Whitespace is normalized, and some inline citation clutter is removed.

## Quality notes

This corpus was built with **high recall rather than high precision**. It is strong for:

- PK/PD language
- clinical pharmacology
- PBPK
- exposure-response
- dose optimization
- drug disposition and modeling methods

However, the query strategy is broad, and some retained articles are only **adjacent** to pharmacometrics rather than strictly within it. For example, some documents concern:

- broader translational pharmacology
- oncology therapeutics
- drug-protein binding
- formulation or delivery topics

This makes the dataset suitable for a **prototype DAPT corpus**, but not yet a perfectly clean pharmacometrics-only benchmark.

## Intended uses

Recommended uses:

- domain-adaptive pretraining for LLMs
- continued pretraining of Qwen/Llama/Mistral-style causal LMs
- corpus mining and keyword analysis
- retrieval experiments on PKPD literature

Not recommended as-is for:

- strict pharmacometrics benchmarking without extra curation
- legal redistribution assumptions without checking article-level terms
- clinical decision support

## Licensing and redistribution note

This dataset is derived from **PMC / Europe PMC open-access full-text XML** and related PubMed metadata, but the corpus should **not** be interpreted as having a single unified license automatically inherited across all articles.

Important note:

- PMC / Europe PMC accessibility does **not** guarantee identical downstream redistribution terms for every document.
- Before making the dataset public, article-level licensing and redistribution conditions should be reviewed carefully.
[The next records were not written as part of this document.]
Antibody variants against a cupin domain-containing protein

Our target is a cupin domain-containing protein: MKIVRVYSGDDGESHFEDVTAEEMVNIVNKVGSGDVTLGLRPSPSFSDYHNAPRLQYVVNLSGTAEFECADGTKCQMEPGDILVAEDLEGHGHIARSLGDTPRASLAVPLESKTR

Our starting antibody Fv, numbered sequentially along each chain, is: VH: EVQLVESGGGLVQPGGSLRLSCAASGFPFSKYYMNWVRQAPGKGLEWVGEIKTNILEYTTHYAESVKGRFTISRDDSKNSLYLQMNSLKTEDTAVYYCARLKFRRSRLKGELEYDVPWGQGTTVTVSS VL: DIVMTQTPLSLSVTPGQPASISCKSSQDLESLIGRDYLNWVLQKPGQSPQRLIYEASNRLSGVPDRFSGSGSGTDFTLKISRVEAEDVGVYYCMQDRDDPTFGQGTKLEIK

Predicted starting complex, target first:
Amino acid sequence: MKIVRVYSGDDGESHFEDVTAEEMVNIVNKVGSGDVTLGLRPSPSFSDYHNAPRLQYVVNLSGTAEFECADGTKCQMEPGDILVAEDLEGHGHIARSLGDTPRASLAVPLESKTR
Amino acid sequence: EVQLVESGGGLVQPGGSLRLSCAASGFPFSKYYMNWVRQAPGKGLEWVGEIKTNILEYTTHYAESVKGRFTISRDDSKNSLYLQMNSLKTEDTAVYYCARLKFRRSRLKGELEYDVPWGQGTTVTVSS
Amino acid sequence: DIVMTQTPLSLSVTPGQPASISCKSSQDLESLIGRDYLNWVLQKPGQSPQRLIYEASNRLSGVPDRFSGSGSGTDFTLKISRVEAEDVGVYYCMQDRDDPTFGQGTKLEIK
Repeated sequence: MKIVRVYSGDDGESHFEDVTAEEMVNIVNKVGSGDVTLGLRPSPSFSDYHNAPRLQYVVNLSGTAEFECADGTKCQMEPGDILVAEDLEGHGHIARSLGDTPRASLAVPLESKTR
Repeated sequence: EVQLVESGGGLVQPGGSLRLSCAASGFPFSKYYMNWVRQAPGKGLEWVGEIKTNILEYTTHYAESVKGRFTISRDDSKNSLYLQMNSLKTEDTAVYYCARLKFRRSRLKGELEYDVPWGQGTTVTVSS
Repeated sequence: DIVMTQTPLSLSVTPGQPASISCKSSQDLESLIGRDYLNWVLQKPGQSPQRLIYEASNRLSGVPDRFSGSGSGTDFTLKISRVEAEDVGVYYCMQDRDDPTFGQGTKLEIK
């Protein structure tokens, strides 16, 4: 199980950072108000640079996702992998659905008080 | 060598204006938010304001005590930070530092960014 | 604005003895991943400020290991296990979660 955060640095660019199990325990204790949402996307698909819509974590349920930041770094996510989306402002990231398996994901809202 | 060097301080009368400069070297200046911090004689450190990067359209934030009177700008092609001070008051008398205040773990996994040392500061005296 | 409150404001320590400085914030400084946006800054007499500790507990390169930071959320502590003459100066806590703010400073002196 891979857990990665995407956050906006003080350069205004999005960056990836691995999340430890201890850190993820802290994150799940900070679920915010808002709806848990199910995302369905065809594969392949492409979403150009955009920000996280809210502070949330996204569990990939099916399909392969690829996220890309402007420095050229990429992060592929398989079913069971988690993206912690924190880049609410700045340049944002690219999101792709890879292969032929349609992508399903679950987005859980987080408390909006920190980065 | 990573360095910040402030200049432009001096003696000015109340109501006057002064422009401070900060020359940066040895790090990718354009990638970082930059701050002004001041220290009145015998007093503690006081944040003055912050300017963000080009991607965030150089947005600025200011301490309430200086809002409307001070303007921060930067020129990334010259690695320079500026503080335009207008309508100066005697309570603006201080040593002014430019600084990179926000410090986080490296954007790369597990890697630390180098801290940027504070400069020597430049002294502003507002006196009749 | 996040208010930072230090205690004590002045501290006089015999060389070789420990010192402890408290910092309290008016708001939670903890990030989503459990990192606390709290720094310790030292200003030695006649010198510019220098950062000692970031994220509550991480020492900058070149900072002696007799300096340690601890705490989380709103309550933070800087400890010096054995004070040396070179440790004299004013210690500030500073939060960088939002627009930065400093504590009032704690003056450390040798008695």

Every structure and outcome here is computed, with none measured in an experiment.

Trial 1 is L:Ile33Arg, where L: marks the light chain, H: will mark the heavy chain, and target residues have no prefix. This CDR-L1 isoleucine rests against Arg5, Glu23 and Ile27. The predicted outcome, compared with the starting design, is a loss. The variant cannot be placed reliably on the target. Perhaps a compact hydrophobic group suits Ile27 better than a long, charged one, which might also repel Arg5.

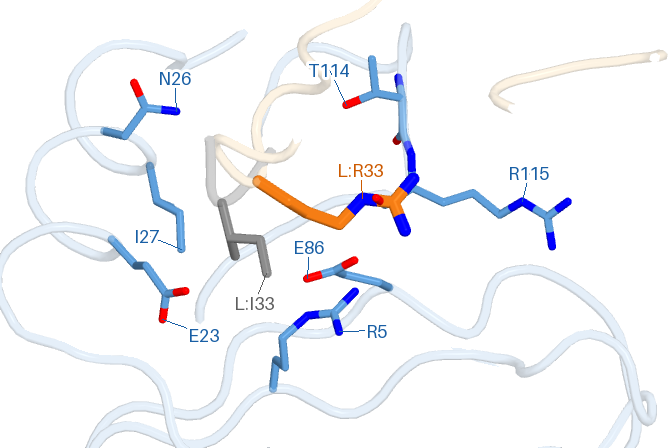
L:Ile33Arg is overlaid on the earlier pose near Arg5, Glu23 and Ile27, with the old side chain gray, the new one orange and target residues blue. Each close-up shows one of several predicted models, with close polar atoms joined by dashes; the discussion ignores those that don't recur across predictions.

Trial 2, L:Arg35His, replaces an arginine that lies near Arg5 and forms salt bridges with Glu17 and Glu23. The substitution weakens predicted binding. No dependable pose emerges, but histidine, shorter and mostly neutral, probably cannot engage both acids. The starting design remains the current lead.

For conservative use, private hosting is recommended until licensing is fully audited.

## Reproducibility

The dataset was generated by the local pipeline in:

- `scripts/01_search_pubmed.py`
- `scripts/02_map_pmids_to_pmcids.py`
- `scripts/03_fetch_fulltext_xml.py`
- `scripts/04_parse_jats_xml.py`
- `scripts/05_build_dapt_jsonl.py`
- `scripts/08_merge_and_report.py`

Summary reports used for this card:

- `data/reports/pubmed_search_summary.json`
- `data/reports/fulltext_retrieval_report.json`
- `data/reports/parsed_xml_report.json`
- `data/reports/core_pubmed_build_report.json`
- `data/reports/corpus_summary.json`

## Loading example

```python
from datasets import load_dataset

ds = load_dataset("Khalilbraham/PKPD-Dataset")
print(ds)
print(ds["train"][0].keys())
```

## Suggested citation

If you use this dataset, cite:

1. PubMed / NCBI E-utilities
2. PMC / Europe PMC
3. The dataset repository itself

You may also cite the associated local corpus-building pipeline if released separately.